PPRuNe Forums - View Single Post - reject for dog on runway
View Single Post
Old 2nd Nov 2004, 03:32
  #49 (permalink)  
madtrap
 
Join Date: Dec 2002
Location: Canada
Posts: 20
Likes: 0
Received 0 Likes on 0 Posts
Just one more then. There were a lot of birds in the maritime environment, and every once in a while you’d whack one while concentrating on not whacking something larger (like a helicopter) or more visible, like a flare from one of the east block vessels. If you were lucky the bird was a tern or gull; pelicans, and albatrosses, were known to hurt people and machines badly.

Satch was sitting in the greenhouse nose of the Argus on one patrol, minding his own business, when a seagull managed to miss the tempered glass center bit and enter through the adjacent Perspex.
The by-this-point-deceased gull’s disintegrating mass struck the toe of Satch’s boot with enough force to break his toe therein. (In the nose seat one’s feet were normally braced in stirrups that reminded women of totally different experiences).

The bird continued to disintegrate, filling the nose compartment with blood, feathers, offal, etc, in an explosive manner, disconnecting the hero’s helmet communications cord and stunning him somewhat. (A similar effect could be achieved with certain beverages, but it took a bit longer).

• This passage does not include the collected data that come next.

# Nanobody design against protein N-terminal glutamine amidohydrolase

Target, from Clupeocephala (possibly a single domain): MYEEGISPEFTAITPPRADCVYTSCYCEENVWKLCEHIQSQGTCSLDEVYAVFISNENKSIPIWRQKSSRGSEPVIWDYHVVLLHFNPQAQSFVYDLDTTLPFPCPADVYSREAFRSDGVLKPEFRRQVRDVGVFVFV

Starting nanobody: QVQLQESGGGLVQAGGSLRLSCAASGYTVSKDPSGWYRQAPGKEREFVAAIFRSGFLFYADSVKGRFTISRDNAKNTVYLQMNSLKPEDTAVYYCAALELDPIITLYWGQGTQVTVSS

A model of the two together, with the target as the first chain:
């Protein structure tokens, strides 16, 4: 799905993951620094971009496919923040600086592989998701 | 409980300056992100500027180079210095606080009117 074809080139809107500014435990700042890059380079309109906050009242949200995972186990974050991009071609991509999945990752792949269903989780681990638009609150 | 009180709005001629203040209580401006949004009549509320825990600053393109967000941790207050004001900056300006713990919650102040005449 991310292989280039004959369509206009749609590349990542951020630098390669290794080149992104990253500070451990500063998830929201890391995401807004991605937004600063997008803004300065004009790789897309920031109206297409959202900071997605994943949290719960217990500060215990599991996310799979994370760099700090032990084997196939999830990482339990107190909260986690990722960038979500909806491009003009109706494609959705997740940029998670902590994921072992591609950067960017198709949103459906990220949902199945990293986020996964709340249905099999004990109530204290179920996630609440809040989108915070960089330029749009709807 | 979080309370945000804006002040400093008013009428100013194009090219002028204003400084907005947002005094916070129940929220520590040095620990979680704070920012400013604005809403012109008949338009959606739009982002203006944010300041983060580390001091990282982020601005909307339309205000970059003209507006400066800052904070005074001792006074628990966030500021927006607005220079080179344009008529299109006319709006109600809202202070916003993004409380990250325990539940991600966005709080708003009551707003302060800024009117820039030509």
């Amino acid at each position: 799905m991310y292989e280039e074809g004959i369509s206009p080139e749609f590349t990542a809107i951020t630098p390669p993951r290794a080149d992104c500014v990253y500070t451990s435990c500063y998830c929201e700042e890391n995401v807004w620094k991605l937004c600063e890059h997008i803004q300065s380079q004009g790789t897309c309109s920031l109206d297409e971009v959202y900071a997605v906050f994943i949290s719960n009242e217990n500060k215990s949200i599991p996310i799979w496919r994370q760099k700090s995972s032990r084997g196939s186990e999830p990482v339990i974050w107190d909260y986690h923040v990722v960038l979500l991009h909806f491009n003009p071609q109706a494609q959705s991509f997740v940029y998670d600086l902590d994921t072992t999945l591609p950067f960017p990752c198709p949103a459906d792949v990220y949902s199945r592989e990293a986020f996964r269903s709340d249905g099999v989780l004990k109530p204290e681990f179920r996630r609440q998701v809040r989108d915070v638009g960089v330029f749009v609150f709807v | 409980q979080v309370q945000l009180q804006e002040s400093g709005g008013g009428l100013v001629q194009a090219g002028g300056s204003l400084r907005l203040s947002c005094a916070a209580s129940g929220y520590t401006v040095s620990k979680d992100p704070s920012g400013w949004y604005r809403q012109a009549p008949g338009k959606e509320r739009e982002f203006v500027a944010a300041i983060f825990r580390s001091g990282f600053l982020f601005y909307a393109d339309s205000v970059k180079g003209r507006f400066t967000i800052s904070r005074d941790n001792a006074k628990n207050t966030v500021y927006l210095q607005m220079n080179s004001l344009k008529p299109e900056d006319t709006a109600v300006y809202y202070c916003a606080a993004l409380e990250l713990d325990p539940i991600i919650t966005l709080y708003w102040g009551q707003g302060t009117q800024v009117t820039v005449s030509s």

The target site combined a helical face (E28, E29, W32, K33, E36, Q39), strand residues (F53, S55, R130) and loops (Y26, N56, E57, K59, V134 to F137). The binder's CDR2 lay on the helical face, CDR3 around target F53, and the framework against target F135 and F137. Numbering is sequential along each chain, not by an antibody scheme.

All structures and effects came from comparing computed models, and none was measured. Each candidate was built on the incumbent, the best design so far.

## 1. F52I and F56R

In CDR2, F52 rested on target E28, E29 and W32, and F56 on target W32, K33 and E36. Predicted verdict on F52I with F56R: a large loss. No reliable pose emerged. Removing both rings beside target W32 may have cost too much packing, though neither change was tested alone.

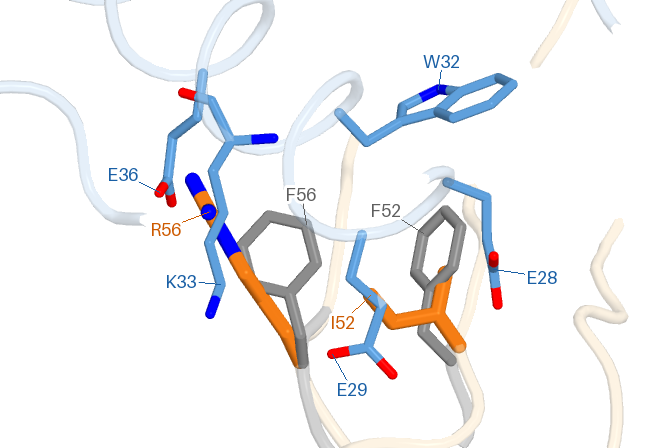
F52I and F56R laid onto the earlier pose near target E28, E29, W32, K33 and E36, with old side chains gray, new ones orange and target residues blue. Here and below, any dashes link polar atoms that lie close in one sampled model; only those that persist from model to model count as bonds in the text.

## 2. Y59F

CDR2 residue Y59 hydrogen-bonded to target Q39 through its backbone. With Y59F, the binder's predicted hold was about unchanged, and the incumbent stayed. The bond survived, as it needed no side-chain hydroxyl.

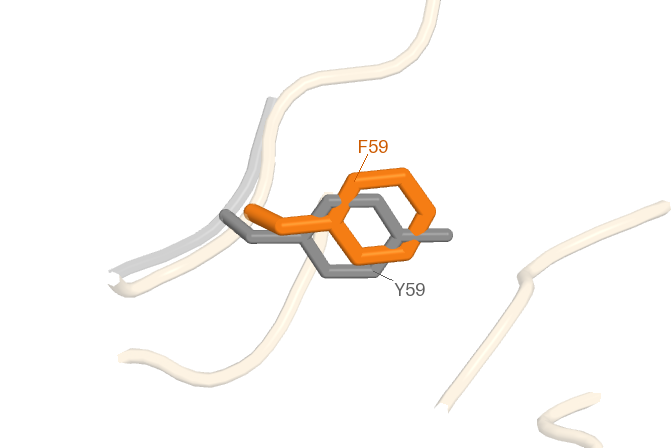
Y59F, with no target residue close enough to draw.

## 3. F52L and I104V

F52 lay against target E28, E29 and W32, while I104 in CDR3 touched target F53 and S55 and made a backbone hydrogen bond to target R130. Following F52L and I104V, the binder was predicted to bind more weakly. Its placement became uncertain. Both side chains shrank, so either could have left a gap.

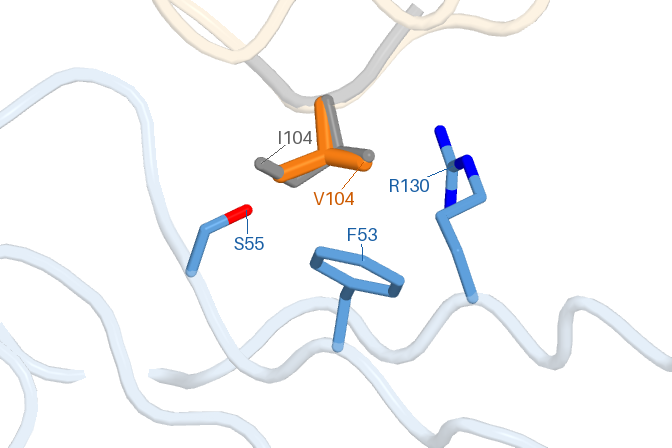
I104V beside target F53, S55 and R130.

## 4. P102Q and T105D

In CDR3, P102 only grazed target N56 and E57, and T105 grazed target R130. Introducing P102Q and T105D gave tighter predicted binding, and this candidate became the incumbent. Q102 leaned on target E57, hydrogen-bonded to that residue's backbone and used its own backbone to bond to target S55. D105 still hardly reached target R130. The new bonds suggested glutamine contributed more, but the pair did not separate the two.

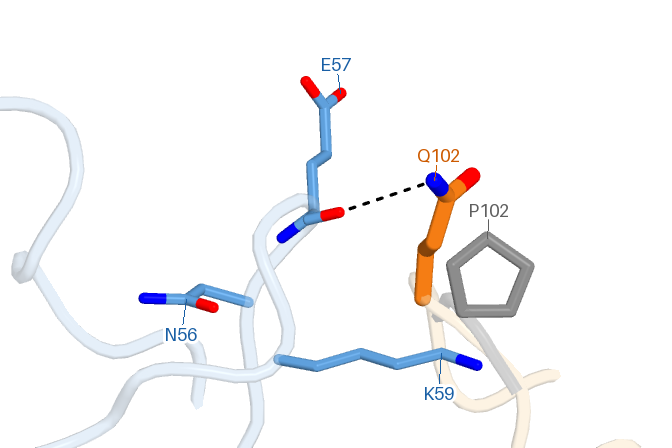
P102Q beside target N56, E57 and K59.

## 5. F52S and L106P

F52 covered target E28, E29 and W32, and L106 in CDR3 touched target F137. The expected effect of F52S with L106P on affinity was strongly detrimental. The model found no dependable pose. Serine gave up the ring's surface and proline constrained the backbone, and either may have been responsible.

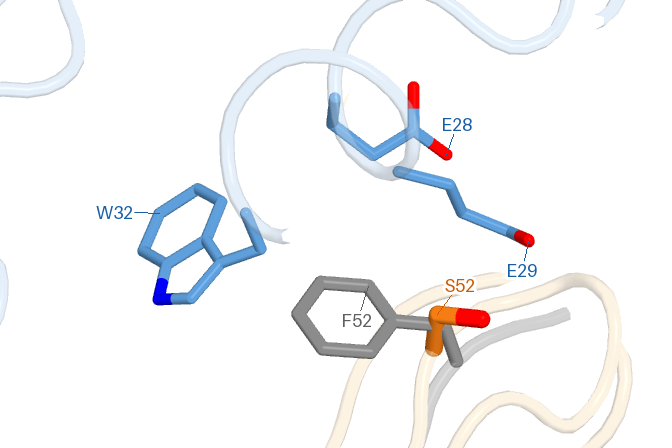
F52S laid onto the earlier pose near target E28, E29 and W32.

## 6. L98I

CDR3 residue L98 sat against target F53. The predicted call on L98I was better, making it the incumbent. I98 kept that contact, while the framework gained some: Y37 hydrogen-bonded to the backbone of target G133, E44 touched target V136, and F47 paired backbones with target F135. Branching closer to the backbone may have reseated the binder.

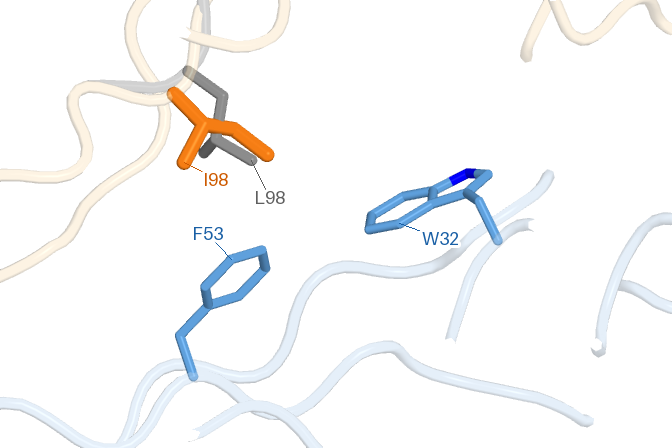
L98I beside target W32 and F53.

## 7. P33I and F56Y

The kindly old Commander on the Flight Deck of the mighty patrol aircraft, keenly aware that the gull had hit the nose, called on intercom to assure himself that Satch was OK. After trying both the normal and tactical intercom modes with nil response, he grew concerned and directed another crewmember to check on their boy.

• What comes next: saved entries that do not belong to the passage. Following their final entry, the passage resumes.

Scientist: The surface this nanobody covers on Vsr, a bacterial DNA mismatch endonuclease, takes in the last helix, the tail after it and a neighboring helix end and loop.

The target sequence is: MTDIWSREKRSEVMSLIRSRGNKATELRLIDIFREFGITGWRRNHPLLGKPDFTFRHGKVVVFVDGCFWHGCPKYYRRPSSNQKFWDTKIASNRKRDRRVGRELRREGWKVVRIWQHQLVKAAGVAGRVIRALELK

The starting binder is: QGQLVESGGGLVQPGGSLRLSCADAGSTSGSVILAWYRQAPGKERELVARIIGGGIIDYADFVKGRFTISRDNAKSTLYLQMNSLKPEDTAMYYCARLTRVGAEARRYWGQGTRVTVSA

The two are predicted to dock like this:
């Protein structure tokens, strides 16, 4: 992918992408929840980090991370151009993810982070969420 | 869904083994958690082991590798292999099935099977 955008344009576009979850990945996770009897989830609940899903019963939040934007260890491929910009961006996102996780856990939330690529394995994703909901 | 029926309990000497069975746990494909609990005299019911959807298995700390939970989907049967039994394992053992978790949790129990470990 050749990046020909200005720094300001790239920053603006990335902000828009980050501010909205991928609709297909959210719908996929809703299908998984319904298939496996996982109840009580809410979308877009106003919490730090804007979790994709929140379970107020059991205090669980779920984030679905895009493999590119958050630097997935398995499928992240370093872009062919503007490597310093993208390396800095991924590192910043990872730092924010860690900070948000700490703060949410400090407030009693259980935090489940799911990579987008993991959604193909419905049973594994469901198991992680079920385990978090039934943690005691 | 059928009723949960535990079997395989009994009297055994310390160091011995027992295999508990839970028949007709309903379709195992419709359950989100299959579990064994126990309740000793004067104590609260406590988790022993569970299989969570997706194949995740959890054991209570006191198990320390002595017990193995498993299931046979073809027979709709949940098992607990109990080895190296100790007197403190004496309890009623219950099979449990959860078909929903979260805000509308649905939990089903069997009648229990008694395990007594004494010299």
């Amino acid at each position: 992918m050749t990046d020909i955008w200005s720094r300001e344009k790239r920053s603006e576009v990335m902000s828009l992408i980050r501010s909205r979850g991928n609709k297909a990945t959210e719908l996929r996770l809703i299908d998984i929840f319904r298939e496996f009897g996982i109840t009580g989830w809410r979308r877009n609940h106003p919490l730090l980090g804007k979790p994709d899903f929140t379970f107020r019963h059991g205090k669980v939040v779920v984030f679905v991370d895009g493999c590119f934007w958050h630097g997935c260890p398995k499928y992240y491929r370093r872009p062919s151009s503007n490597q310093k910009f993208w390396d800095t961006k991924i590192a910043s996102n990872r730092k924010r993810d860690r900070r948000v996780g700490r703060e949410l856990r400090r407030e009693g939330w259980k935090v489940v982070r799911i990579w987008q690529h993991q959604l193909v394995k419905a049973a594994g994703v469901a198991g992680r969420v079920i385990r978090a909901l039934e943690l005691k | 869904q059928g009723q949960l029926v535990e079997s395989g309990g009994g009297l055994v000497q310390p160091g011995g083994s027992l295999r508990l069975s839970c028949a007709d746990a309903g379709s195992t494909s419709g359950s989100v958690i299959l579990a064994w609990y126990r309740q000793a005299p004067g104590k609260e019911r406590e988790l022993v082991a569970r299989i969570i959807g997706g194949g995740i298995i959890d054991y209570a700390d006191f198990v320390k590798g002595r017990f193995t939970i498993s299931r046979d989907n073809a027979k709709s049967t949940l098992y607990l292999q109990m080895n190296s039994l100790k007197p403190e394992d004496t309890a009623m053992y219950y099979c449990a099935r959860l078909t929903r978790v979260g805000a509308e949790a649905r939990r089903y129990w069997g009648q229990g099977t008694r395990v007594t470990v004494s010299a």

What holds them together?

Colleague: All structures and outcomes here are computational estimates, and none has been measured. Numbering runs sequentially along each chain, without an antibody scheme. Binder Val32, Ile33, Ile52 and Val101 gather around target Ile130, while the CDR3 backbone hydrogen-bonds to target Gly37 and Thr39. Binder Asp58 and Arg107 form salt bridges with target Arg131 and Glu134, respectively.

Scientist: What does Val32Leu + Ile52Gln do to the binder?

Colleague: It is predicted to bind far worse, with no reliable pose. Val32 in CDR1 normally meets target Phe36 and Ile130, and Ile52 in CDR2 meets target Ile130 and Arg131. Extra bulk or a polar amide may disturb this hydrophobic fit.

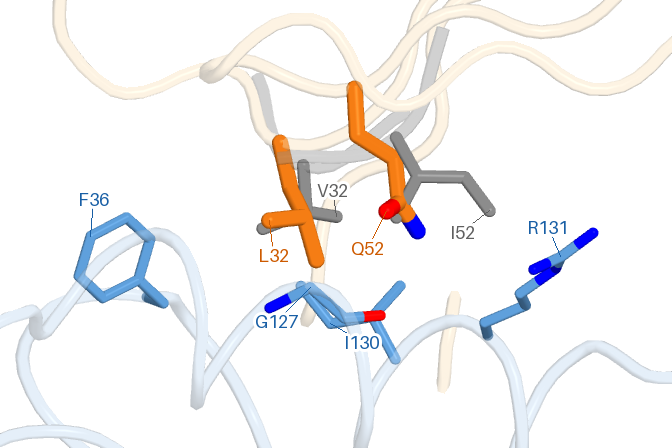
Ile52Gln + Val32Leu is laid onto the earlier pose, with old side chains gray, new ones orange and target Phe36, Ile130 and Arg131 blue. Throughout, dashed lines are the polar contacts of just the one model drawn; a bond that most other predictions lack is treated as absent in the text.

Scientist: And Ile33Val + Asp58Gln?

The nose compartment was forward of a “water-tight” door, a sliding/locking device designed to fool one into thinking that the airplane could be ditched safely without a water-hammer sluicing all concerned out the mad boom at the other end.

When the other lad whipped this door open, the airflow through the broken Perspex was able to continue into the unpressurized hull at approximately the TAS of the airframe, and the door-opener wore a great deal of the matter that had previously been a seagull. Blood was immediately identified as one of the components of this mess, and the hasty assumption was made that this blood belonged to the human occupant of the compartment. With concern mounting for his welfare, he was unceremoniously unstrapped and dragged from his seat to receive either first aid or the last rites, suffering more bruises at the hands of his colleagues than he had sustained up to that point in the avian assault.

All this to say, if you’re around birds a lot and busy working, and your airplane doesn’t have NESA heated windows to absorb lots of the energy, wear something substantial to protect your eyes and face from pop-up targets. Despite all the fun some of us are having, there’s a self-protection thread running through this string, one that it doesn’t hurt to refresh from time to time.
I learned a lot about flying whilst listening in bars, but ‘Air Clues’ won’t publish any of those stories.

LNAV-VNAV, if your wheels are on the carrier deck, however briefly, when you hit the other airplane, is that a mid-air or a manoeuvering accident?